Shashi Tharoor, seorang politisi India dan pemimpin partai Kongres Nasional India, menulis sebuah buku tentang eksploitasi Inggris di India, dengan judul “Era Kegelapan: Kerajaan Inggris di India”.
Tharoor mengatakan bahwa dua abad pemerintahan Inggris di India membuat negara tersebut dari salah satu negara terkaya di dunia menjadi yang termiskin.
Lebih lanjut, dia mengatakan klaim Inggris untuk membawa pembangunan dan persatuan politik menyesatkan karena “Inggris tidak melakukan apa pun yang dimaksudkan untuk kepentingan India atau penduduk India”.
Sidharth Bhartia, editor pendiri platform berita TheWire.in India, baru-baru ini menulis tentang bagaimana “Mughal telah menjadi penjahat terbaru BJP dan brigade Hindutva”.
Kebencian yang meningkat secara tiba-tiba terhadap Baburiyah, yang sering mengarah pada serangan balik terhadap warga Muslim India, adalah apa yang Dr Amita Paliwal gambarkan sebagai “negara yang sangat menyesal”.
Dia mengatakan mereka yang menikmati hal-hal negatif seperti itu sepenuhnya menyangkal keberadaan sebuah kerajaan, yang tidak tetap murni Turki.
“Ibunda Jahangir adalah seorang India, seorang putri Jaipur, dan ibu dari Shah Jahan adalah seorang putri Rajput,” ungkapnya.
Selanjutnya, Paliwal menghubungkan gelombang kebencian terhadap Baburiyah, atau Muslim, sebagai “warisan kolonial”.
“Ketika Inggris mulai berkuasa di India, mereka harus membenarkan aturan mereka.

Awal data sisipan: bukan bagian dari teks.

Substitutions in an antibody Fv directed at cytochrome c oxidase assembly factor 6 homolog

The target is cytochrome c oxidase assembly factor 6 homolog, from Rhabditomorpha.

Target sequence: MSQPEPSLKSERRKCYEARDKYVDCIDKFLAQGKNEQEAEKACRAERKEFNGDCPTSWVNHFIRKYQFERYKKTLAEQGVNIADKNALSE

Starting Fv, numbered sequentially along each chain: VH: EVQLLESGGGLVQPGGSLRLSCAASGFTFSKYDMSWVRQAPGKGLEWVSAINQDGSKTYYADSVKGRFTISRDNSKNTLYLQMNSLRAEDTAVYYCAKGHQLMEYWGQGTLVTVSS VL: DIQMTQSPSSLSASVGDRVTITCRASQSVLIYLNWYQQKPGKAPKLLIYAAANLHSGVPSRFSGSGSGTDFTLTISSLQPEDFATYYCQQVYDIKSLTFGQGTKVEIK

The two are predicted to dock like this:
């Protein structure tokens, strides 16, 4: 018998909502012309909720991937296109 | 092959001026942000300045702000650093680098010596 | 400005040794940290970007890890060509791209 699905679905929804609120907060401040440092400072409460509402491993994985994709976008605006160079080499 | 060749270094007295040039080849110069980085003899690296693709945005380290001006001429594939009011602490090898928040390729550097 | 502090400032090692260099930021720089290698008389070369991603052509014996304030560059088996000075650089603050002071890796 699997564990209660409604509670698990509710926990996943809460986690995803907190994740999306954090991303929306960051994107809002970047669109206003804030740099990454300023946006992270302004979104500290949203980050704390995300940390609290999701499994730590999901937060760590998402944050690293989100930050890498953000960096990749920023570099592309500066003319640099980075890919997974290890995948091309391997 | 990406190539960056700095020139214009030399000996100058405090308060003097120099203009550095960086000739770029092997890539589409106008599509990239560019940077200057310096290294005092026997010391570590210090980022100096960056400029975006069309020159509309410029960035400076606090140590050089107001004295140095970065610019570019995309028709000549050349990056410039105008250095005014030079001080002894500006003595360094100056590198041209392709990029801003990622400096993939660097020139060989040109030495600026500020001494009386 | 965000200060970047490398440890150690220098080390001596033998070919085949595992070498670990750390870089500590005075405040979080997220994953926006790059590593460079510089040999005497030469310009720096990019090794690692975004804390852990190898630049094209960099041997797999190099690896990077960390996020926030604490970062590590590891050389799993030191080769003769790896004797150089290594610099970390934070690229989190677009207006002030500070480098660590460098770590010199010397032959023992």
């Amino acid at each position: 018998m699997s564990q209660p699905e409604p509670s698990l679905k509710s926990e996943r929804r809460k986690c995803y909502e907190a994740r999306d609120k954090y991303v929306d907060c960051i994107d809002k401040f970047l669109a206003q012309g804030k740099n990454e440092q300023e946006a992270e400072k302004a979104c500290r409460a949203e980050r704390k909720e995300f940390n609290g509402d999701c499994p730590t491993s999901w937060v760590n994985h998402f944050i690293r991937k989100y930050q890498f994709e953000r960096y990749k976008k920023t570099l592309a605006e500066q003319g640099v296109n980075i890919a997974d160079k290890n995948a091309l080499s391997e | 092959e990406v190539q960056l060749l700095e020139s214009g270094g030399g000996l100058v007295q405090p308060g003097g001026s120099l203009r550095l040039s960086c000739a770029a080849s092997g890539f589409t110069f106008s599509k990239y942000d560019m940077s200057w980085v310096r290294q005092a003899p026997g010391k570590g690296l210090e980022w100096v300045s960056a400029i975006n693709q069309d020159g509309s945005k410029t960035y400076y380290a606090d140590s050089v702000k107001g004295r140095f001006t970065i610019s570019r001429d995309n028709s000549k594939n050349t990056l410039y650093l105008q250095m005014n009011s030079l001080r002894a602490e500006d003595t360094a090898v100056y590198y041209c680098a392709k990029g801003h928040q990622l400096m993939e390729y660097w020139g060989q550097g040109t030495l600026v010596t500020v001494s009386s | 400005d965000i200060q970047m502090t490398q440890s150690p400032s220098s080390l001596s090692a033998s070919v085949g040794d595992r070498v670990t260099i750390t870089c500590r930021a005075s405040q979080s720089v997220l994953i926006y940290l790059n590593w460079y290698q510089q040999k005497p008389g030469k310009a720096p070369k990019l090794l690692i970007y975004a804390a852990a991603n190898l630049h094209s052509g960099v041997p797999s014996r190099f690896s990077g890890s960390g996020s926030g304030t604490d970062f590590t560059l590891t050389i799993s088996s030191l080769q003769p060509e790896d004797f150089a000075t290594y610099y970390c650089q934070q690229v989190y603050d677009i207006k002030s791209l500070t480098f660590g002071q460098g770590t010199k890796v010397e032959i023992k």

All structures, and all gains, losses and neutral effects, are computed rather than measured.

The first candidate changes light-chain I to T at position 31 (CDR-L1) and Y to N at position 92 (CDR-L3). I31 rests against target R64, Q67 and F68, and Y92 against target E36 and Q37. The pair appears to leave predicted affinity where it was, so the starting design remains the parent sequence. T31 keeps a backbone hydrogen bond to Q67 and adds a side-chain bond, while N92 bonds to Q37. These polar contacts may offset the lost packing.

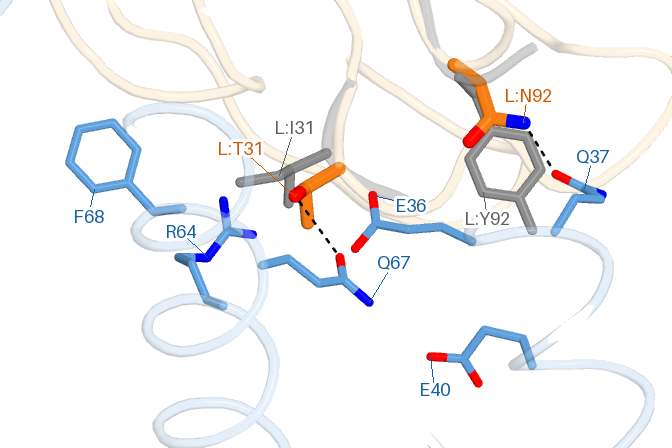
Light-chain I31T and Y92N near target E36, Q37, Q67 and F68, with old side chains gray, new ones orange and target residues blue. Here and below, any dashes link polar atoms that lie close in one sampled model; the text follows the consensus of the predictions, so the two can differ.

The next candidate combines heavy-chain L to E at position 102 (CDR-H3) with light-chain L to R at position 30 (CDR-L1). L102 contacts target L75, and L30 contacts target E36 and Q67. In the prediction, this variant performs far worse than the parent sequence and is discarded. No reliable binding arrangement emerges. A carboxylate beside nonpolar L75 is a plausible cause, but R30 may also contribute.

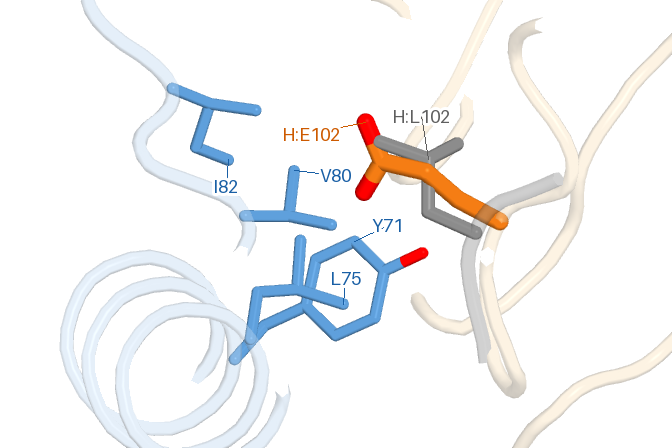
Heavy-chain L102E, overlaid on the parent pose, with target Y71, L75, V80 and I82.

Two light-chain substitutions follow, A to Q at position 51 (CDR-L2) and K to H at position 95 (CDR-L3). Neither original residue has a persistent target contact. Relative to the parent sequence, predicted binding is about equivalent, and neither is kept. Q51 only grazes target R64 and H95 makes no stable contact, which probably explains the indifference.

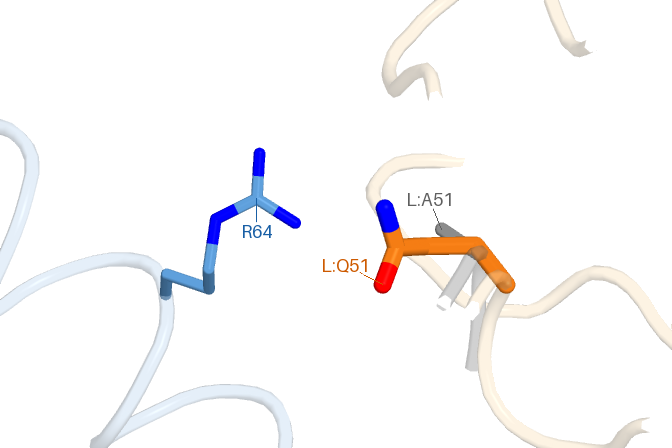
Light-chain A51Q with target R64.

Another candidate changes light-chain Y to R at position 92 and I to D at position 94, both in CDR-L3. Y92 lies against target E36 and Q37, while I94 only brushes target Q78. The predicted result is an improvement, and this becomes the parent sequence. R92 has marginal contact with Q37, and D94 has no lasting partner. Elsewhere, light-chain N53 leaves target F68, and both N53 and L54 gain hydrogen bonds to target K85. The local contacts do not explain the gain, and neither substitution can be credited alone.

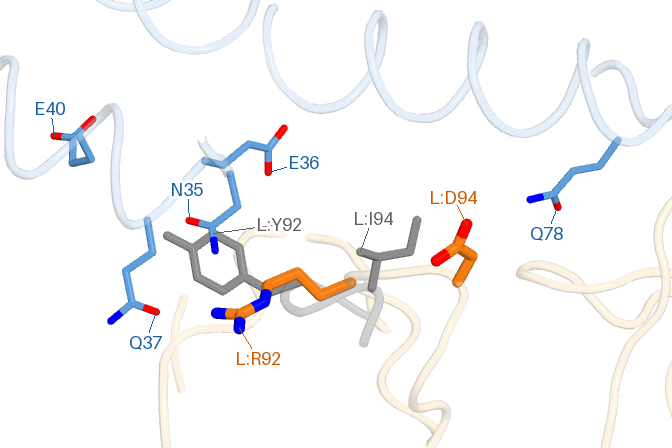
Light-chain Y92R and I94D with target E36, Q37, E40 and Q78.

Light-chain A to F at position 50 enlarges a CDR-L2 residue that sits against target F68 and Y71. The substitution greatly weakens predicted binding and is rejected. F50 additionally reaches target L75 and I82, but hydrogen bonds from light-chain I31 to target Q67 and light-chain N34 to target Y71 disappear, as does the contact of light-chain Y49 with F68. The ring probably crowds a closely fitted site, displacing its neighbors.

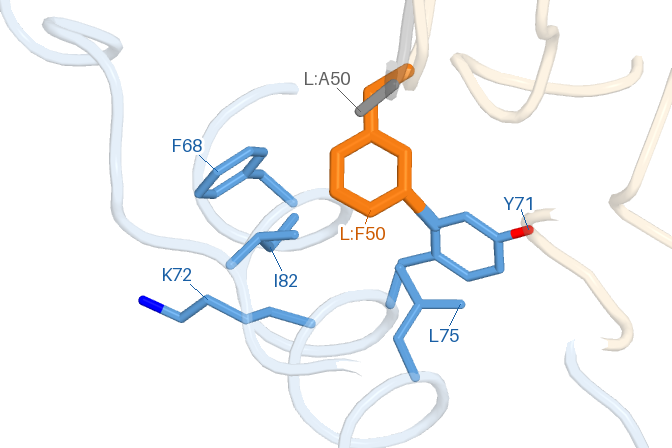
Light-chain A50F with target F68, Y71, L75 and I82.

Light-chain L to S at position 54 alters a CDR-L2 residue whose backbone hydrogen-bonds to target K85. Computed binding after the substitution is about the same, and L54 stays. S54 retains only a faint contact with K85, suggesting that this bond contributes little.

Jadi, apa yang mereka lakukan adalah menciptakan keretakan antara komunitas, yang tidak ada (sebelumnya),” ungkapnya kepada TRT World.
“Di bawah BJP Modi, mereka sebenarnya melanjutkan warisan kolonial. Pendekatan mereka sangat kolonial: untuk membagi dan memerintah — itulah yang dilakukan Inggris.”